Furthermore, we see that cost-effectiveness of innovation is very high on the agenda, not only in the Netherlands, but also in most of the countries we are implanted in. In this regard, value-based products and patient-reported outcomes of our innovations become absolutely crucial. Nevertheless, maintaining affordability and carefully considering the economic cost of potential new products is also extremely important. Once again, our international presence is our best asset to calibrate this affordability objective to very varied economic contexts, from India, where out-of-pocket payments represent 80% of the total healthcare total spending, to the UK, where the NHS offers a very comprehensive reimbursement scheme.

In this global perspective, where are your main strategic objectives for the upcoming five years?

Bringing meaningful innovations will always remain our core strategy and focus, while we will strive to realize the promise of value-based healthcare throughout the overall continuum of health.
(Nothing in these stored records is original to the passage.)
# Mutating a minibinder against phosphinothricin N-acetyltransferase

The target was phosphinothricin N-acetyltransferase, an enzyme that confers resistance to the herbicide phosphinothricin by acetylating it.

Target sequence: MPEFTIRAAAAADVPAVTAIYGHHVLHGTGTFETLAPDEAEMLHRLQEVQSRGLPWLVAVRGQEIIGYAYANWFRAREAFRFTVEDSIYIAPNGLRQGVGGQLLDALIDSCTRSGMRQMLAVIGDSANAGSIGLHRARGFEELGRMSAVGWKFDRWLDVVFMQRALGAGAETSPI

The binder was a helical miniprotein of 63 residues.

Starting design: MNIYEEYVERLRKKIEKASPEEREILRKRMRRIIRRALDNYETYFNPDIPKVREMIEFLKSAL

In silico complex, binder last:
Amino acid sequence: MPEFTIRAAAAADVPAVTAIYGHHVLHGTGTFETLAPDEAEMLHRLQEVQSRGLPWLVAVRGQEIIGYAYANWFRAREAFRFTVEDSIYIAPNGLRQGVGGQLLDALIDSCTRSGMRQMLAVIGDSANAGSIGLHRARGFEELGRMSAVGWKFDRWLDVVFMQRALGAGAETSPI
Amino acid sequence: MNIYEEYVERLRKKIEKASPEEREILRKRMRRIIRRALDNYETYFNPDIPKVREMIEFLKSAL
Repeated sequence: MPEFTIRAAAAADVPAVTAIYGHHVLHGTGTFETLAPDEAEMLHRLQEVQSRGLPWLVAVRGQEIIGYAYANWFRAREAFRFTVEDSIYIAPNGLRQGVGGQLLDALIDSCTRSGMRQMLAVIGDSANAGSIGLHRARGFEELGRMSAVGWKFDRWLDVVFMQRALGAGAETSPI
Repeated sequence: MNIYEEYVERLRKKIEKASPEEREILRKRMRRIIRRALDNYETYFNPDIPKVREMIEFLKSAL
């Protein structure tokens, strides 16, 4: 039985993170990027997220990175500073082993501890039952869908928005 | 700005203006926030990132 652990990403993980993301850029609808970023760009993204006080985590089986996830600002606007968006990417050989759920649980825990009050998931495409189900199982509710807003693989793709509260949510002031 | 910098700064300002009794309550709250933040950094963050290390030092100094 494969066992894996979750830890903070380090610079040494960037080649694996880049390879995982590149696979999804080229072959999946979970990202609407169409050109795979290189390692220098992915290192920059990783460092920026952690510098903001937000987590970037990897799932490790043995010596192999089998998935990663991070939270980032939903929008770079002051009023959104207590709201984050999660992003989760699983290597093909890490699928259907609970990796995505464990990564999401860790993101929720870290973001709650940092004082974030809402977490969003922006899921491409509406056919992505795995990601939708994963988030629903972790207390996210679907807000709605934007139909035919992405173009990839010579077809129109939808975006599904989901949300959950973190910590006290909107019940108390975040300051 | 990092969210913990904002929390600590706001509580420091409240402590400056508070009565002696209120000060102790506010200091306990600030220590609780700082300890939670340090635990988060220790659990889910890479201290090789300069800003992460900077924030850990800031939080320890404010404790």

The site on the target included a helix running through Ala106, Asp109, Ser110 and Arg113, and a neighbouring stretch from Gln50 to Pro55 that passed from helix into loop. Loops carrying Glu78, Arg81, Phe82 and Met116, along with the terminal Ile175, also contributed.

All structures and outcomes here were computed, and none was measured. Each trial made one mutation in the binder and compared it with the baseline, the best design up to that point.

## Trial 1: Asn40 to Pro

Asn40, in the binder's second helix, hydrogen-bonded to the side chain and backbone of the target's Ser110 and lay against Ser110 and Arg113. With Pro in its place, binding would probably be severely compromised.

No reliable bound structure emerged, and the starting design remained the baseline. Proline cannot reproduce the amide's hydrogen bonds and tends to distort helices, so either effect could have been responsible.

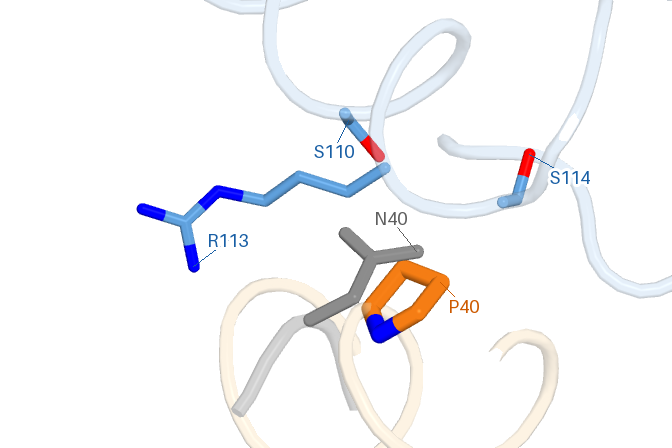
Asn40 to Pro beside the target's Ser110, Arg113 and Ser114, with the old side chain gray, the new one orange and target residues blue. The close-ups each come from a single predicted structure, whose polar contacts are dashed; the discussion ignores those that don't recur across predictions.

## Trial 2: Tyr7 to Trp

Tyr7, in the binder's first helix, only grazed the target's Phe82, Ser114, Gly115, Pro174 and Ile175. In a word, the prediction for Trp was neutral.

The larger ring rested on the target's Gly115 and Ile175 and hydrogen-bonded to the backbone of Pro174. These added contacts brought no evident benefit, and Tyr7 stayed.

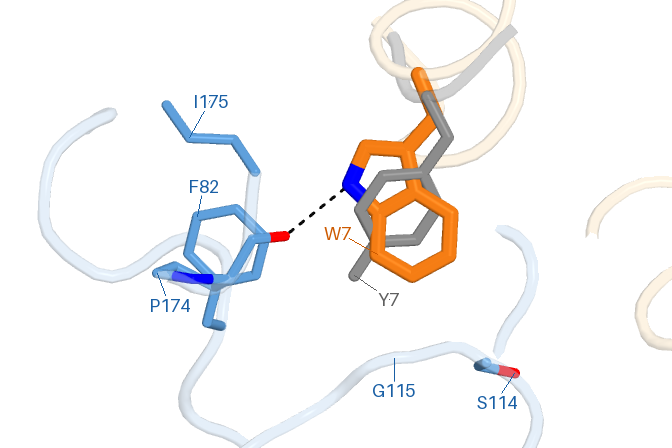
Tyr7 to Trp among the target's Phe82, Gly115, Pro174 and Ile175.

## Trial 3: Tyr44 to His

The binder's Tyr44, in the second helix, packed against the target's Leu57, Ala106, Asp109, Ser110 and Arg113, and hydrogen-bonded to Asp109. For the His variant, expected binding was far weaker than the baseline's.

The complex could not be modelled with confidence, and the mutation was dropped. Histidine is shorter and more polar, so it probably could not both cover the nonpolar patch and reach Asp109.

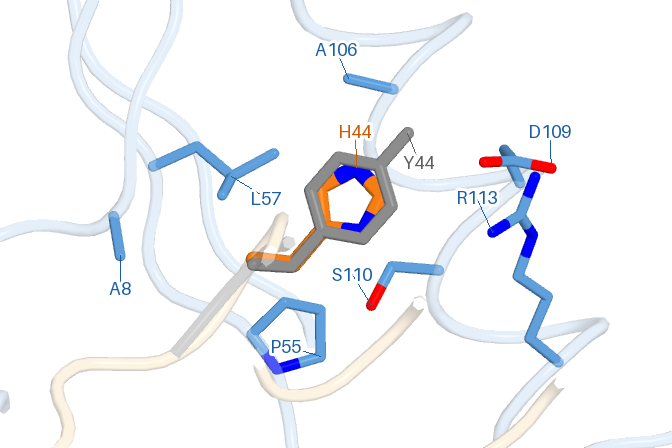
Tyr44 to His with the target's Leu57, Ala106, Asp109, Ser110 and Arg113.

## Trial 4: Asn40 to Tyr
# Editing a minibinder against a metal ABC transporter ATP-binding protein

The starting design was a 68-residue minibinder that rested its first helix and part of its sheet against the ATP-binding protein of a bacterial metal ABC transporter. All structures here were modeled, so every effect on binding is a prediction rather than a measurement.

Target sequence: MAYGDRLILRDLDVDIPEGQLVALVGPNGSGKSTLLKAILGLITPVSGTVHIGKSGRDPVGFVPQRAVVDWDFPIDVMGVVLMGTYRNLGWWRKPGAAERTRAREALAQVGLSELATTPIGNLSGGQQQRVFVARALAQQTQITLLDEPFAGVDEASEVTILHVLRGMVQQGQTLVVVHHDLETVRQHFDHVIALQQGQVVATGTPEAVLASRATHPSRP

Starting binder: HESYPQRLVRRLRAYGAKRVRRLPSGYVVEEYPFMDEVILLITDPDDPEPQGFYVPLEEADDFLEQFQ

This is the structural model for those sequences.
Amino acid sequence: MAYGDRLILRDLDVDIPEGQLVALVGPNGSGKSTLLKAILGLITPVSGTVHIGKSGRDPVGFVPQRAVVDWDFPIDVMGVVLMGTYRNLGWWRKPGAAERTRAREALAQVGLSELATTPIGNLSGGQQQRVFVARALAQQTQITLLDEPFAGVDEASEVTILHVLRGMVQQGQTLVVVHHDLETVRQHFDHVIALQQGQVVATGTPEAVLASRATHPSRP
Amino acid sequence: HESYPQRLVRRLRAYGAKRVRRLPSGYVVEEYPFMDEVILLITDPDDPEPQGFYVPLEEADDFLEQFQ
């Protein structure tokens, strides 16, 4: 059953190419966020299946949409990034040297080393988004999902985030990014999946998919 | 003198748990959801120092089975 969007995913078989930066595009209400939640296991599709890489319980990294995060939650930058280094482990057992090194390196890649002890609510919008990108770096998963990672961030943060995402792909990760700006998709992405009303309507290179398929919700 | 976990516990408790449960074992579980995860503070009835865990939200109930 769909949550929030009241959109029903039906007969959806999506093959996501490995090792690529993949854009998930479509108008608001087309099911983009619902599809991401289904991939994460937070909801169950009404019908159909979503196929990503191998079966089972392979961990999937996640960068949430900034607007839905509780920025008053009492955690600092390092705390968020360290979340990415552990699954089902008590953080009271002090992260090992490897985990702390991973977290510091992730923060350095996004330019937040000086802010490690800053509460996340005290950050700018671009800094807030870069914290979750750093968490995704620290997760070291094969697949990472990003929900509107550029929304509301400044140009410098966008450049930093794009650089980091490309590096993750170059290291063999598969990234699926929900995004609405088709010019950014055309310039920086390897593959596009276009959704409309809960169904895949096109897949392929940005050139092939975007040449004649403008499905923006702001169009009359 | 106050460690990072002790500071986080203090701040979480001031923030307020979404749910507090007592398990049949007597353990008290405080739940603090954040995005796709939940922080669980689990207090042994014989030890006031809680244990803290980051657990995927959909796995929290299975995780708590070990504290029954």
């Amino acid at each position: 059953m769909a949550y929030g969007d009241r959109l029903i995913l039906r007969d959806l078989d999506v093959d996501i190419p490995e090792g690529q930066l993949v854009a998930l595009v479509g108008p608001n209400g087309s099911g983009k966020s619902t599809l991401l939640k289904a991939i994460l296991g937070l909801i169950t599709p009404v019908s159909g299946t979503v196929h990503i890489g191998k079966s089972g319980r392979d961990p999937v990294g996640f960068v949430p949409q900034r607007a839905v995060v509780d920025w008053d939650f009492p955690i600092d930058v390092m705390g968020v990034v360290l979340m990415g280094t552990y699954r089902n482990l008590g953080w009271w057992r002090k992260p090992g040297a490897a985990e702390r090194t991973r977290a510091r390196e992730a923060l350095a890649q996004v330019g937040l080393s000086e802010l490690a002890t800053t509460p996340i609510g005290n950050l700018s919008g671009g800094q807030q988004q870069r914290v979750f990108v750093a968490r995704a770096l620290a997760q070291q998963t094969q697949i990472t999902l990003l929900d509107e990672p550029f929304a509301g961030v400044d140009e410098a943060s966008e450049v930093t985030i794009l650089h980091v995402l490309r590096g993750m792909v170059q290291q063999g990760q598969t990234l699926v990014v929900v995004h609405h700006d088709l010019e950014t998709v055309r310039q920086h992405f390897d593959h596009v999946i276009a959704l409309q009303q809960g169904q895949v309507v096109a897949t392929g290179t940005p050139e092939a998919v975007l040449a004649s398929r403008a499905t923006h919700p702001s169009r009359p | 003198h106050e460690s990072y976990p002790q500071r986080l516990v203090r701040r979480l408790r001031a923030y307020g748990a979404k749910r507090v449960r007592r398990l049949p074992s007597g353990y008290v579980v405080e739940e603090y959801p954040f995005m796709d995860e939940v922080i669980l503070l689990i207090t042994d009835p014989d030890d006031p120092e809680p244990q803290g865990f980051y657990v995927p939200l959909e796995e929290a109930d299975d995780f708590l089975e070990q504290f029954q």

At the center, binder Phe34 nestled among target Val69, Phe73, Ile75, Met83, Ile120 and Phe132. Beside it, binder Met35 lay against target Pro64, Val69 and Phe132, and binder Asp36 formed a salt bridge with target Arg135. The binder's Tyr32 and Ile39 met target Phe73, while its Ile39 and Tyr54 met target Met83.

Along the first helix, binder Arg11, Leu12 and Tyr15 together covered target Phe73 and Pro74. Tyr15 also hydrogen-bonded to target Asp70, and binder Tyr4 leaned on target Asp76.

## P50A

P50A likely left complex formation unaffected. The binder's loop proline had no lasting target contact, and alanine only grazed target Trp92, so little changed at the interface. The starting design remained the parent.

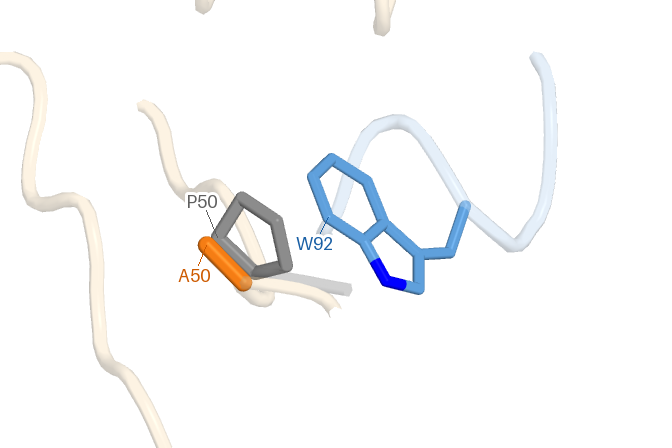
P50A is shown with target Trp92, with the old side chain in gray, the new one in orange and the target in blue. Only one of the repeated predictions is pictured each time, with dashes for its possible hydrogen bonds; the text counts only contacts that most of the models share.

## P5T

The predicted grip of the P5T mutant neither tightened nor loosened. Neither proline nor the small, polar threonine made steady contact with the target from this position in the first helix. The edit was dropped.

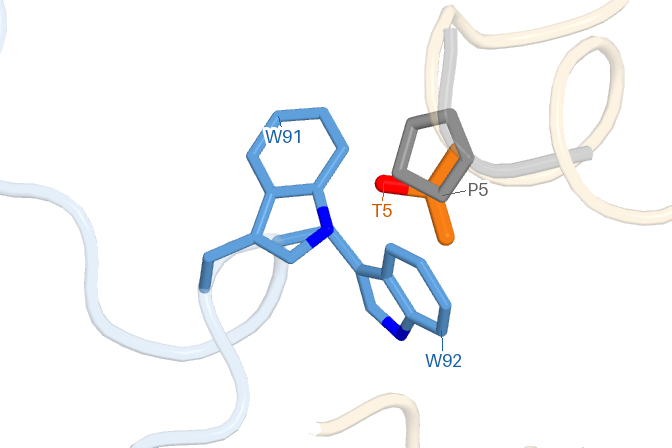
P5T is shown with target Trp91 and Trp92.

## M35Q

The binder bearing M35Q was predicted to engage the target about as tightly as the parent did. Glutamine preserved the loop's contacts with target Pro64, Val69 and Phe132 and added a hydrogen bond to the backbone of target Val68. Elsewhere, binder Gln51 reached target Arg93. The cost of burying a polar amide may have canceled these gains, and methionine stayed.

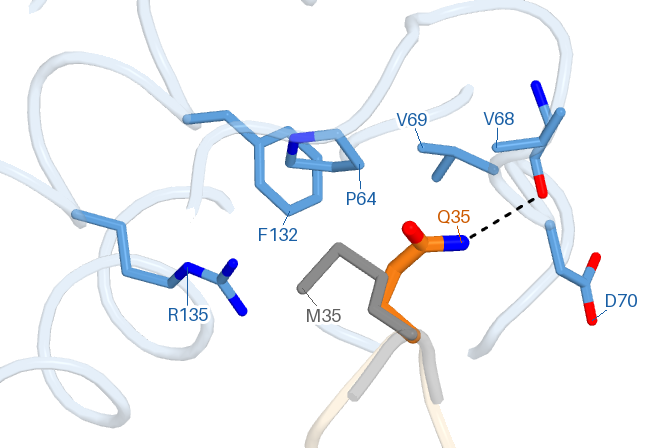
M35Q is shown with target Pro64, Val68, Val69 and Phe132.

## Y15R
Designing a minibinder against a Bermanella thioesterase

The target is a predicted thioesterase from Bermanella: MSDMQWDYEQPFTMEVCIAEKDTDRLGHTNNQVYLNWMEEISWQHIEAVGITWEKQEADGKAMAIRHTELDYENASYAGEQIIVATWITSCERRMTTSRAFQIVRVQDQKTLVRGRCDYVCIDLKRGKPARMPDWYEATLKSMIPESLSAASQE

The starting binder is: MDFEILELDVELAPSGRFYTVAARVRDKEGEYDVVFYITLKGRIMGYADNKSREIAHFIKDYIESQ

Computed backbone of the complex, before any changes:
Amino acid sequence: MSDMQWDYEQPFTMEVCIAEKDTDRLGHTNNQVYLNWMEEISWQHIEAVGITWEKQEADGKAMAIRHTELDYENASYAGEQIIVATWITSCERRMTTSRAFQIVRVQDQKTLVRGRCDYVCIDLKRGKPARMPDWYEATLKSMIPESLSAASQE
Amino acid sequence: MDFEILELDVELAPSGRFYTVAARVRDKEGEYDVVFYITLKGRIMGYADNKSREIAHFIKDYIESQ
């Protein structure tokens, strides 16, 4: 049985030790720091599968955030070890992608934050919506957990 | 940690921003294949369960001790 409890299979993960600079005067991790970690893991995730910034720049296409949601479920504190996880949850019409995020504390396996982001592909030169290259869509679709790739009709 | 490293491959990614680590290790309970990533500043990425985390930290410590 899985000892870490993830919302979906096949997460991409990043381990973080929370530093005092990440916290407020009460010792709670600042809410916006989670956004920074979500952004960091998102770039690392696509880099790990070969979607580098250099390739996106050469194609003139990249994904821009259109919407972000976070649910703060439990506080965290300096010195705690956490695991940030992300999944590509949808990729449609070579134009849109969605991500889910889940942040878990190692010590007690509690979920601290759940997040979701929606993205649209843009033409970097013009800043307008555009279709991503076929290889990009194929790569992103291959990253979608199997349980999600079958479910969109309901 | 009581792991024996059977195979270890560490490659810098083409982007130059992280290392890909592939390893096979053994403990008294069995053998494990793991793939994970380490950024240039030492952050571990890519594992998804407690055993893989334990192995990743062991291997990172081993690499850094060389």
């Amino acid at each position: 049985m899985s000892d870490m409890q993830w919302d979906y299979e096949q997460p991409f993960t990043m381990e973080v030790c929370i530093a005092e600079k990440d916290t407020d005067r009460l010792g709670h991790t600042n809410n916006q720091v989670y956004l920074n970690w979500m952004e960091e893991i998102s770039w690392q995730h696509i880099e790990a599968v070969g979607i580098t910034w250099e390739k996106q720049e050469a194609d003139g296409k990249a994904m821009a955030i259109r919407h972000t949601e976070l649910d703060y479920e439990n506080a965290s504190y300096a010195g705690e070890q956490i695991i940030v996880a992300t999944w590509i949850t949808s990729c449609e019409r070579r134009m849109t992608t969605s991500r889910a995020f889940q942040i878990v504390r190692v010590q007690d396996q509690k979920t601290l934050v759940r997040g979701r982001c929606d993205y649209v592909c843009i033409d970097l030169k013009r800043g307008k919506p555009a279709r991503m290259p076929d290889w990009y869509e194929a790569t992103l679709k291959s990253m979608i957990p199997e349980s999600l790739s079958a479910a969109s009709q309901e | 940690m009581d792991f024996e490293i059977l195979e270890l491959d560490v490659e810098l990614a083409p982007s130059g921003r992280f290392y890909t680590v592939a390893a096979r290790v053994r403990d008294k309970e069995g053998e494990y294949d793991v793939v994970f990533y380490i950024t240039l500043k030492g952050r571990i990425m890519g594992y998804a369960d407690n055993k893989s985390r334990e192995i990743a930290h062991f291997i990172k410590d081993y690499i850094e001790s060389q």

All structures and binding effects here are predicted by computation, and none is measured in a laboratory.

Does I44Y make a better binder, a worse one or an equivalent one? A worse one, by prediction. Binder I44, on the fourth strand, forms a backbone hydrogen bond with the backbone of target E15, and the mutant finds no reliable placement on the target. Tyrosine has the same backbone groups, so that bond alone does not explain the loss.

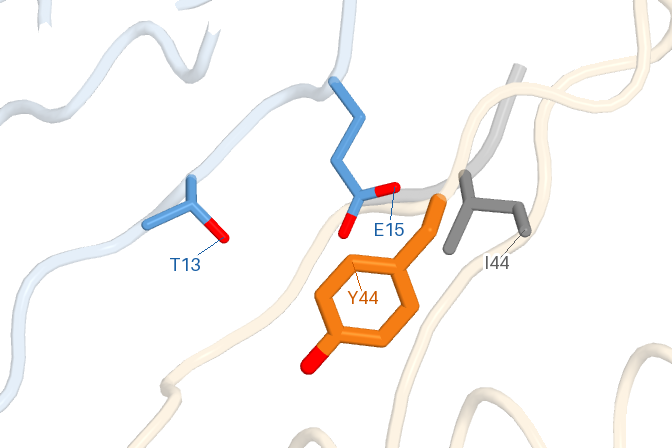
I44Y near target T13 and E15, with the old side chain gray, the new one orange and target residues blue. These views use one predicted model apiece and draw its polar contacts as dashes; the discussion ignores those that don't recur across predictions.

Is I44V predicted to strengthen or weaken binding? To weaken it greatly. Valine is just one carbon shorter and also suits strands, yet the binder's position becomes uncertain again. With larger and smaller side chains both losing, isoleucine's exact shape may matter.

We also want to leverage the strengths we have been able to develop for patients to healthy people, within a mixed customer/patient approach based on a further digitalization of health. The next step for us is indisputably to empower people, not only patients, to help them take charge of their own health and well-being. Finally, our contribution should allow us to intervene at an earlier stage of the disease, moving from “reactive healthcare” to “pro-active health”.

On a personal note, you have been part of Philips Research since 1998 and a Vice-President since 2007. Looking back on this already rich relationship, could you highlight one of your achievements that particularly showcases both your contribution to the company as well as Philips’ unique research spirit?

In terms of meaningful and life-changing innovations, our digital pathology solutions are particularly close to my heart. It is also a great proof point of our versatility, I mentioned earlier, and underscores the remarkable flexibility and adaptability of our researchers. When I joined Philips in 1998, I was heading a research group essentially focused on consumer electronics. One of the main application areas was data storage; particularly DVD/DVR and Blu-Ray technologies. When Philips decided to concentrate on healthcare at the beginning of the new millennium, we then had to change from a company that previously had a historical but relatively small presence in healthcare to the healthcare powerhouse that we are now.

At the beginning of this transition, we looked at the technological strengths developed for consumer electronics that could be ingeniously exploited within a healthcare context. In this effort, amongst others we leveraged the technology behind DVD and Blu-ray disc players to become the engine at the core of our recent digital pathology scanner, which is now able to produce a scan at a record speed and with an unprecedented resolution! I am extremely proud of our ability to successfully transform our cutting-edge knowledge in consumer electronics into meaningful and life-changing healthcare innovations.